In molecular simulation and visualization, it’s common to animate a system over time—watching proteins fold, ligands bind, or large molecular assemblies rearrange themselves. As these events unfold, a typical viewer wants to stay focused on a particular region of interest—perhaps an active site, a ligand, or a specific atom group.
But here’s a common challenge: as your molecules move throughout the animation, the region you’re interested in might drift out of the camera’s central gaze. You end up having to constantly reposition the camera manually, or you risk losing sight of what really matters in your trajectory. This is where SAMSON’s Look at atoms animation effect can help.
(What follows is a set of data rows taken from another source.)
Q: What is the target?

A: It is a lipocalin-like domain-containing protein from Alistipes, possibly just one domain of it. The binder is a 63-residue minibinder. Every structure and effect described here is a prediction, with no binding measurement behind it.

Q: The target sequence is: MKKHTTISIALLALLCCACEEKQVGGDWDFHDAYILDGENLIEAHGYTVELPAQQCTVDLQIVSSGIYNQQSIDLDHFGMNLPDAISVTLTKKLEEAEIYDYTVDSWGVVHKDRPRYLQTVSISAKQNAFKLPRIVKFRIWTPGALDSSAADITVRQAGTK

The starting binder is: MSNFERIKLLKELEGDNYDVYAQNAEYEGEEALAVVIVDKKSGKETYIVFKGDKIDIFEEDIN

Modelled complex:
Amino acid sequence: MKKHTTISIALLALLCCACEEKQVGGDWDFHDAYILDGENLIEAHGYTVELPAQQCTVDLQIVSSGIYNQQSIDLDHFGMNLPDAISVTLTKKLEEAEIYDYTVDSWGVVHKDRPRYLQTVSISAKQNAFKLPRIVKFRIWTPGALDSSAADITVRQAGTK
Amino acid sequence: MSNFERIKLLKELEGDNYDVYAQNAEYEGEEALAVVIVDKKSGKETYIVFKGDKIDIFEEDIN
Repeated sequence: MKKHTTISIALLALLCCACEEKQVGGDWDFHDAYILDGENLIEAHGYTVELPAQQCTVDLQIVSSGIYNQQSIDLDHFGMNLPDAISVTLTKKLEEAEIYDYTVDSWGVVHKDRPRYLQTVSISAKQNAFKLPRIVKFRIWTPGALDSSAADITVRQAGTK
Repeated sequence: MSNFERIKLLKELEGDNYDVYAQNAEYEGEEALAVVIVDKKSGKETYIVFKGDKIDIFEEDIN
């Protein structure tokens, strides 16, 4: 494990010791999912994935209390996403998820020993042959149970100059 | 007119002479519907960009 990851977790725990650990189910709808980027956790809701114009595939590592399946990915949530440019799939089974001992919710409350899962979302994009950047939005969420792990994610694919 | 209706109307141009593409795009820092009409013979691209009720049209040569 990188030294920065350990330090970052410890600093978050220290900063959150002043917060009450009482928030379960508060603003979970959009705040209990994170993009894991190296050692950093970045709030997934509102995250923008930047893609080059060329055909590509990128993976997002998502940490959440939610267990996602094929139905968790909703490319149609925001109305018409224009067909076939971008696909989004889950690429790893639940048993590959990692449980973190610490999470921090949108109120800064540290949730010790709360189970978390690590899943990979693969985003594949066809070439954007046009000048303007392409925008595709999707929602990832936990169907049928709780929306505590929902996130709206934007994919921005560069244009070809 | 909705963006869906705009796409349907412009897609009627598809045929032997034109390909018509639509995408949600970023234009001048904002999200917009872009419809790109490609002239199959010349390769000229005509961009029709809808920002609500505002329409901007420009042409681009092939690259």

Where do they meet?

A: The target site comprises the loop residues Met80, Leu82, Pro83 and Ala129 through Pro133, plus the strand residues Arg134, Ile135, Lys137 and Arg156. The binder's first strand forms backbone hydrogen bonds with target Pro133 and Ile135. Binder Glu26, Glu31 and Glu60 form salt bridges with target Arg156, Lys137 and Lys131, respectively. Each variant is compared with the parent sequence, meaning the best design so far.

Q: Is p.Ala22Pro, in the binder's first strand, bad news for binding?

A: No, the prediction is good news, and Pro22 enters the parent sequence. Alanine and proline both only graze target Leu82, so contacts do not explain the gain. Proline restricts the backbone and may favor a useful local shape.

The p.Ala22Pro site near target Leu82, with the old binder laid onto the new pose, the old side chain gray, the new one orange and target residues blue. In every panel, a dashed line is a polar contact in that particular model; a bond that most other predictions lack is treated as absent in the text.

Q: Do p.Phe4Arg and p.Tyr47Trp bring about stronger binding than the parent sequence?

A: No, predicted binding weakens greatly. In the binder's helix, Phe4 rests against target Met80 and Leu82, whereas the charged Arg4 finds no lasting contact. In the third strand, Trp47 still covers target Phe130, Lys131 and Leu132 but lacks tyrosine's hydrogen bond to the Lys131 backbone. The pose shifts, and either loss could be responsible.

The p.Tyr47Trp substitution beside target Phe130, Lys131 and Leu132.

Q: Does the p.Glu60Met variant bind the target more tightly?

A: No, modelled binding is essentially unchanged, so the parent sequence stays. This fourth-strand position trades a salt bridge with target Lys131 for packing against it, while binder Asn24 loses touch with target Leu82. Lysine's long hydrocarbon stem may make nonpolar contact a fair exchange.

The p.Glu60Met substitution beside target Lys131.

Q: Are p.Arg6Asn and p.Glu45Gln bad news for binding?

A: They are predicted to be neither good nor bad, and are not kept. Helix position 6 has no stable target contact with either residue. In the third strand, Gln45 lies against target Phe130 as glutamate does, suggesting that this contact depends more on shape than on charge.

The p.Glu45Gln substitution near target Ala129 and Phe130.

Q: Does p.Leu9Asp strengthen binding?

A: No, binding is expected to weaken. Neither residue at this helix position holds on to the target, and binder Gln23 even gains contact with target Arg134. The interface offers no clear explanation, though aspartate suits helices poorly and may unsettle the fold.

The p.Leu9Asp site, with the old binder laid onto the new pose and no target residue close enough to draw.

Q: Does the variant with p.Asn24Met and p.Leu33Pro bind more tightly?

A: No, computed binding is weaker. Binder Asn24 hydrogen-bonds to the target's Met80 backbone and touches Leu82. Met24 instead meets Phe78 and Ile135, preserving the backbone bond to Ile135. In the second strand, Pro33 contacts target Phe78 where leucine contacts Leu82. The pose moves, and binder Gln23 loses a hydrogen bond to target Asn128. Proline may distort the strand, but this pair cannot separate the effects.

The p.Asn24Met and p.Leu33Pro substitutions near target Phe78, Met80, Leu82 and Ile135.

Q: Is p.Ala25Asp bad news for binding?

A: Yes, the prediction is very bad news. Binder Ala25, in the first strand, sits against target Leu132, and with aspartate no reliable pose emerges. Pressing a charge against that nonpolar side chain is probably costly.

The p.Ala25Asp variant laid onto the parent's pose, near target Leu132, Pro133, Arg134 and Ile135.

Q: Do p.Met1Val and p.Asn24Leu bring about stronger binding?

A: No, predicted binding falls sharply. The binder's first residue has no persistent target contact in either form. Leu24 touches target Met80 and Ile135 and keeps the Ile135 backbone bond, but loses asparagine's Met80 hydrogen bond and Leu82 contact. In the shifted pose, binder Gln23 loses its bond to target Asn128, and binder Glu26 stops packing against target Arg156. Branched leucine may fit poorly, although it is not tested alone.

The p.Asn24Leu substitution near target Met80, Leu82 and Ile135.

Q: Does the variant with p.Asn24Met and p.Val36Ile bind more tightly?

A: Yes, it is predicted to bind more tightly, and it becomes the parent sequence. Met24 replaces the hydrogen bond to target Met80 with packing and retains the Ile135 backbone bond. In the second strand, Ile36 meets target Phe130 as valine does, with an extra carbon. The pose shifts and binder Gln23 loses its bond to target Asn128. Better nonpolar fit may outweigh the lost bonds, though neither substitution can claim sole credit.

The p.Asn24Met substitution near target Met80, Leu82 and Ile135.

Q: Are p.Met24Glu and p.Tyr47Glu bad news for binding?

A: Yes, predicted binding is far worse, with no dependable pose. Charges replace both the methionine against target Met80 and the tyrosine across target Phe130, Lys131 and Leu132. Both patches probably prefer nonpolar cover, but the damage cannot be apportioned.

Stay Centered Without Moving
The Look at atoms animation lets the camera continuously look at a moving group of atoms, without actually moving the camera itself. Instead, the target point of the camera shifts during the animation to follow the geometric center of the selected atoms. This makes it ideal in situations where you want to keep your current viewpoint steady, but still track the structural changes of the atoms you’re interested in.
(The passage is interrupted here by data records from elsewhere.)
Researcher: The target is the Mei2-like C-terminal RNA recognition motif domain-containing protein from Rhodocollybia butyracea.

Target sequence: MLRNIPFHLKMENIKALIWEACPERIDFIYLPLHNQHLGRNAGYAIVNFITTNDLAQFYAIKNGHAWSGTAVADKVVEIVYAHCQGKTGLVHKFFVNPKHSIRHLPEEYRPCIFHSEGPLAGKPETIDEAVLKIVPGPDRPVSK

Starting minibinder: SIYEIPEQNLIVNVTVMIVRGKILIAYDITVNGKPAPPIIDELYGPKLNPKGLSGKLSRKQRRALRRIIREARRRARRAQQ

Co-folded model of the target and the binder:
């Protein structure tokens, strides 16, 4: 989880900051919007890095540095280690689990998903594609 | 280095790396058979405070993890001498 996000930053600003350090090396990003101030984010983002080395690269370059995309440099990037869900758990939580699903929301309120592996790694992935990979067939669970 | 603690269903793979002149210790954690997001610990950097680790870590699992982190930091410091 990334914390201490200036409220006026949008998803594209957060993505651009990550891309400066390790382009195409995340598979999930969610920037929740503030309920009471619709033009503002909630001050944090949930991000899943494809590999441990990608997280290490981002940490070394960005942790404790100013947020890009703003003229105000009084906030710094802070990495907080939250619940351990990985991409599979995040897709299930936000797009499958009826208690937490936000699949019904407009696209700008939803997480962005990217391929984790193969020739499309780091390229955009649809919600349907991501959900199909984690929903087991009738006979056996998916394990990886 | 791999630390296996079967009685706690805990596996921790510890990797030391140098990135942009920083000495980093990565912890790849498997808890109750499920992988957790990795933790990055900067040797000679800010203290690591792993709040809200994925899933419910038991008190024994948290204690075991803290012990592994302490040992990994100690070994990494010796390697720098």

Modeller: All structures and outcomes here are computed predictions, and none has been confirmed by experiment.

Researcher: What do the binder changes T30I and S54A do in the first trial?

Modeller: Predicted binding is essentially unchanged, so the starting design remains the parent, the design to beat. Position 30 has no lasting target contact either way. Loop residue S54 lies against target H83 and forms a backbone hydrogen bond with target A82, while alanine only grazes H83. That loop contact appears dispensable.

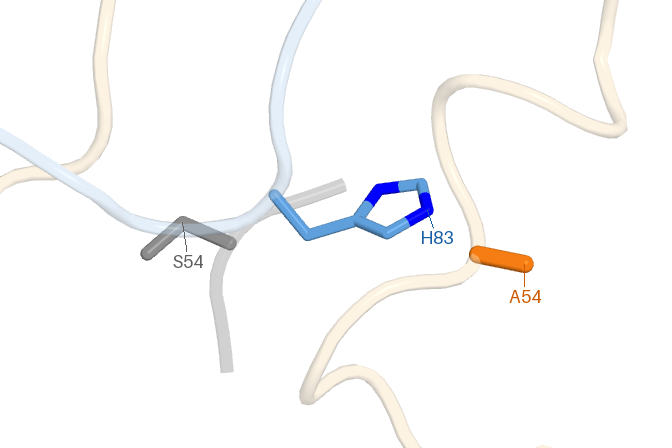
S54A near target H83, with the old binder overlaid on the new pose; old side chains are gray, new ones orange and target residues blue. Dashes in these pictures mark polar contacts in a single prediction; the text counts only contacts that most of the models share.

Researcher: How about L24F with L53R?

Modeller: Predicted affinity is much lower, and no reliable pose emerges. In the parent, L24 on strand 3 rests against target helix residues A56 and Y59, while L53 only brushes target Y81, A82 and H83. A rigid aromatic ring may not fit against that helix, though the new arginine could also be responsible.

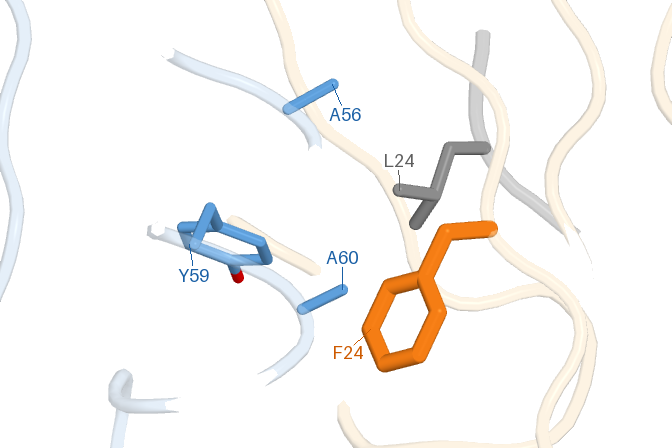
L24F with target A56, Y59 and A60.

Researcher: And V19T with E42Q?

Practically, that means you can set up a trajectory—say, a molecular dynamics simulation—and keep the camera’s position unchanged. Viewers won’t feel like the whole scene is moving around; instead, the focus remains logically and visually coherent throughout the frames.
How to Set It Up
Here’s a step-by-step guide:
- Select the group of atoms you want the camera to look at. This could be a residue, a ligand, or any atom subset moving during the animation.
- Orient the camera to the perspective you want to maintain throughout the animation.
- In the Animator’s Track view, pick your start frame.
- From the Animation panel, double-click on the Look at atoms effect.
- Set the end frame to define the length of the animation.
- Optional: adjust properties like whether to apply the effect to the active camera, or whether the camera should maintain an upright orientation, especially if the grid is on.
Even after you create the animation effect, you can still adjust start and end frames easily.
When to Use It
This technique is ideal when:
- You want to maintain visual continuity without camera motion.
- You’re preparing a presentation or video and want to keep the audience’s focus on a moving site.
- You’re debugging a simulation artifact and need to isolate a moving structure while keeping the environment stable.
Rather than simply moving the entire camera, this method provides a subtle but powerful way to maintain clarity when following atomistic trajectories.